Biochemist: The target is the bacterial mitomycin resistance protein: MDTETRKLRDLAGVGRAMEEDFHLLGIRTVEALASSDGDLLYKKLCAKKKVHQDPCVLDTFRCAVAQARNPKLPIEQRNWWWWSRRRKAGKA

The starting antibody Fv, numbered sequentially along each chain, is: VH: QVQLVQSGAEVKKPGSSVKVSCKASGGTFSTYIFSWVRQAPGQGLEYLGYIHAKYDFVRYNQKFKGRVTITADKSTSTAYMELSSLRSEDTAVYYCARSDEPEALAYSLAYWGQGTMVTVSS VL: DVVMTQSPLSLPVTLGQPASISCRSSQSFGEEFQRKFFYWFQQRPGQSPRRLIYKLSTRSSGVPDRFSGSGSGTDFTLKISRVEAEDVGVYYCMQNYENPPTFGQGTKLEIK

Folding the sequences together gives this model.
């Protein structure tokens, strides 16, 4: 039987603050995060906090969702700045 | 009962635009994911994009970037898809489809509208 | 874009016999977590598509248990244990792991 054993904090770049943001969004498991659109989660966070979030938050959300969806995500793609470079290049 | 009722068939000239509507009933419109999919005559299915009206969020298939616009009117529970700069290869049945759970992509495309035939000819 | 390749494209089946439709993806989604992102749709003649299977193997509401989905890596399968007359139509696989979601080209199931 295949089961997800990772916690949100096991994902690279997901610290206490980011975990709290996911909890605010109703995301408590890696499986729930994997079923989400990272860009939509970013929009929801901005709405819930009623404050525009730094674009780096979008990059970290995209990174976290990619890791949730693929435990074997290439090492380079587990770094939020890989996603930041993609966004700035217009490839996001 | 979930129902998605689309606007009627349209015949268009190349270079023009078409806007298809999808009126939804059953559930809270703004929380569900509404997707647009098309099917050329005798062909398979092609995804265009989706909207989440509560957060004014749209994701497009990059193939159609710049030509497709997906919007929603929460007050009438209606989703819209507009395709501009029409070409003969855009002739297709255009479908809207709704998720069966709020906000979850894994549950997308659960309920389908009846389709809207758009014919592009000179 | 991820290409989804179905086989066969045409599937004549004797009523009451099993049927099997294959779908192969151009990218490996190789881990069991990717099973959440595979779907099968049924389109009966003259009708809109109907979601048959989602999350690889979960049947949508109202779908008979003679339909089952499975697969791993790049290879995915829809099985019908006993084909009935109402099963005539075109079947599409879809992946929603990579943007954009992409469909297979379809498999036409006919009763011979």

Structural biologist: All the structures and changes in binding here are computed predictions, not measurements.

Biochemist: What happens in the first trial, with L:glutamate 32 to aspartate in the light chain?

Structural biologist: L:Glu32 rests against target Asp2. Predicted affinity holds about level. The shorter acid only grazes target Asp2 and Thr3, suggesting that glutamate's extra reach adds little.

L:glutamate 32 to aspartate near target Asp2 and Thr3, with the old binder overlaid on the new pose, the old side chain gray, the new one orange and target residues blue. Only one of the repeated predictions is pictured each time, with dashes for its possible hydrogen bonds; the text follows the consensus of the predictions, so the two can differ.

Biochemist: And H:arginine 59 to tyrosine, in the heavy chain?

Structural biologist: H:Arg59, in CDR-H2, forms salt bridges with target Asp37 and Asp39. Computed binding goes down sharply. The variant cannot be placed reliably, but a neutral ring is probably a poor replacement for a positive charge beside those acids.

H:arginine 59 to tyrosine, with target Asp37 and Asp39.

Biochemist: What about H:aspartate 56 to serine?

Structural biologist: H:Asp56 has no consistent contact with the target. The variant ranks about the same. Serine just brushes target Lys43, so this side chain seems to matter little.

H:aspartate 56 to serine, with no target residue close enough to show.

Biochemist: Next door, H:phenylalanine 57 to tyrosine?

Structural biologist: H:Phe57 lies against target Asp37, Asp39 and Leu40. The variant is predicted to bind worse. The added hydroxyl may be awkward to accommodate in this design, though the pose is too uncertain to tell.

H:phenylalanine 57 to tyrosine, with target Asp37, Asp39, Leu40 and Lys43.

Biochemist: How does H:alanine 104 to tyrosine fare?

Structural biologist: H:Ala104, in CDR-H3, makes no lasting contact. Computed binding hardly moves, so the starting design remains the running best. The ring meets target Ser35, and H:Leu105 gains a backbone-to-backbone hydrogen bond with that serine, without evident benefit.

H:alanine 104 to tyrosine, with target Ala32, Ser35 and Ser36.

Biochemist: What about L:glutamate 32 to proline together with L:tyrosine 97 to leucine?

· · · · ·

Task goal
Output only the lines from the line that contains "L:glutamate 32 to aspartate near" through the end of the entries, both included, exactly as they appear.

Written response
L:glutamate 32 to aspartate near target Asp2 and Thr3, with the old binder overlaid on the new pose, the old side chain gray, the new one orange and target residues blue. Only one of the repeated predictions is pictured each time, with dashes for its possible hydrogen bonds; the text follows the consensus of the predictions, so the two can differ.

Biochemist: And H:arginine 59 to tyrosine, in the heavy chain?

Structural biologist: H:Arg59, in CDR-H2, forms salt bridges with target Asp37 and Asp39. Computed binding goes down sharply. The variant cannot be placed reliably, but a neutral ring is probably a poor replacement for a positive charge beside those acids.

H:arginine 59 to tyrosine, with target Asp37 and Asp39.

Biochemist: What about H:aspartate 56 to serine?

Structural biologist: H:Asp56 has no consistent contact with the target. The variant ranks about the same. Serine just brushes target Lys43, so this side chain seems to matter little.

H:aspartate 56 to serine, with no target residue close enough to show.

Biochemist: Next door, H:phenylalanine 57 to tyrosine?

Structural biologist: H:Phe57 lies against target Asp37, Asp39 and Leu40. The variant is predicted to bind worse. The added hydroxyl may be awkward to accommodate in this design, though the pose is too uncertain to tell.

H:phenylalanine 57 to tyrosine, with target Asp37, Asp39, Leu40 and Lys43.

Biochemist: How does H:alanine 104 to tyrosine fare?

Structural biologist: H:Ala104, in CDR-H3, makes no lasting contact. Computed binding hardly moves, so the starting design remains the running best. The ring meets target Ser35, and H:Leu105 gains a backbone-to-backbone hydrogen bond with that serine, without evident benefit.

H:alanine 104 to tyrosine, with target Ala32, Ser35 and Ser36.

Biochemist: What about L:glutamate 32 to proline together with L:tyrosine 97 to leucine?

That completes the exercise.